WHAT IS NEEDED
Exactly reproduce the lines from the top of the entries below through the line containing "Starting nanobody, numbered", with both ends included.

DATA FOR PROCESSING
= Beginning of Section =

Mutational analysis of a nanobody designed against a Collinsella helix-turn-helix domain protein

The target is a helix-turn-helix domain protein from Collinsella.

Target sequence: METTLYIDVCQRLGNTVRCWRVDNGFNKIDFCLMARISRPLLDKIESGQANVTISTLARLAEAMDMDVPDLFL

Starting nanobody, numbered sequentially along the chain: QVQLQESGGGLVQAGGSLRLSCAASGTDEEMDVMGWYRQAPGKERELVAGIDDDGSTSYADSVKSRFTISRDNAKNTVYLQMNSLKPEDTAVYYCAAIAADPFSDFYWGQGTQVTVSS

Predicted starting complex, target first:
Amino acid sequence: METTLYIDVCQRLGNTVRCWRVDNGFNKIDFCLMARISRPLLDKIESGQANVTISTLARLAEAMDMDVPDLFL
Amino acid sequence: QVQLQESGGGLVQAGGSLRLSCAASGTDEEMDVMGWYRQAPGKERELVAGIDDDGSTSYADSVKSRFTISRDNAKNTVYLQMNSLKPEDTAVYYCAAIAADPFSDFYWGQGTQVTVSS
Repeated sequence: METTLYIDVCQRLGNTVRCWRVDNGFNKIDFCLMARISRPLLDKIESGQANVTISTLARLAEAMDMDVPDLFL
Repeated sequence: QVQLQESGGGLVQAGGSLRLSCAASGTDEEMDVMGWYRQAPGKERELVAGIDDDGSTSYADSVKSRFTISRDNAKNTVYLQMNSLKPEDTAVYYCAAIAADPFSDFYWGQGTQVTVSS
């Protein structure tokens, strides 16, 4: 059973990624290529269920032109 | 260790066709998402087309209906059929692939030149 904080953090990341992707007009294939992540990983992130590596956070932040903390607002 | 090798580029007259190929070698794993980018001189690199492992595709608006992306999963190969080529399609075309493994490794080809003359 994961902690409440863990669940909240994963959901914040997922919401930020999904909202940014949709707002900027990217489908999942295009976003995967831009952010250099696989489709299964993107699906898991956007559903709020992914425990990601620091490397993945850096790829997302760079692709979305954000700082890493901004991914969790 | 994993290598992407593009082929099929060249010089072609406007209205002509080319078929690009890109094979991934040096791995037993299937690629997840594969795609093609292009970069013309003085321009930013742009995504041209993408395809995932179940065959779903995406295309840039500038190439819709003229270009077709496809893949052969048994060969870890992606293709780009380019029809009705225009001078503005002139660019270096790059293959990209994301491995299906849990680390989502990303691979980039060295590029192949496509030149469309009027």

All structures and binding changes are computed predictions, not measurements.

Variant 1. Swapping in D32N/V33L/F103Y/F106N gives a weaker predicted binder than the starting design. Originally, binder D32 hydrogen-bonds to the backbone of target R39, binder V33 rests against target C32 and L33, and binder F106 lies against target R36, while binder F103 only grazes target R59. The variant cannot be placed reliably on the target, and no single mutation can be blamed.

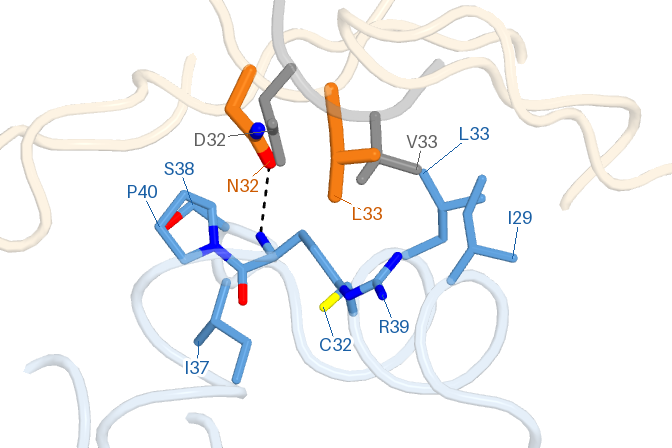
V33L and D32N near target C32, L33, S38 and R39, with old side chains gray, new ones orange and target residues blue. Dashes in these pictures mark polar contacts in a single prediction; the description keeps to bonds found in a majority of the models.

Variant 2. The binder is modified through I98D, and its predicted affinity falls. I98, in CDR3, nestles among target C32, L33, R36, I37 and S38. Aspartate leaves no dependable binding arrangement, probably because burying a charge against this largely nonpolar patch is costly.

= End of Section =

EXERCISE RESPONSE
Mutational analysis of a nanobody designed against a Collinsella helix-turn-helix domain protein

The target is a helix-turn-helix domain protein from Collinsella.

Target sequence: METTLYIDVCQRLGNTVRCWRVDNGFNKIDFCLMARISRPLLDKIESGQANVTISTLARLAEAMDMDVPDLFL

Starting nanobody, numbered sequentially along the chain: QVQLQESGGGLVQAGGSLRLSCAASGTDEEMDVMGWYRQAPGKERELVAGIDDDGSTSYADSVKSRFTISRDNAKNTVYLQMNSLKPEDTAVYYCAAIAADPFSDFYWGQGTQVTVSS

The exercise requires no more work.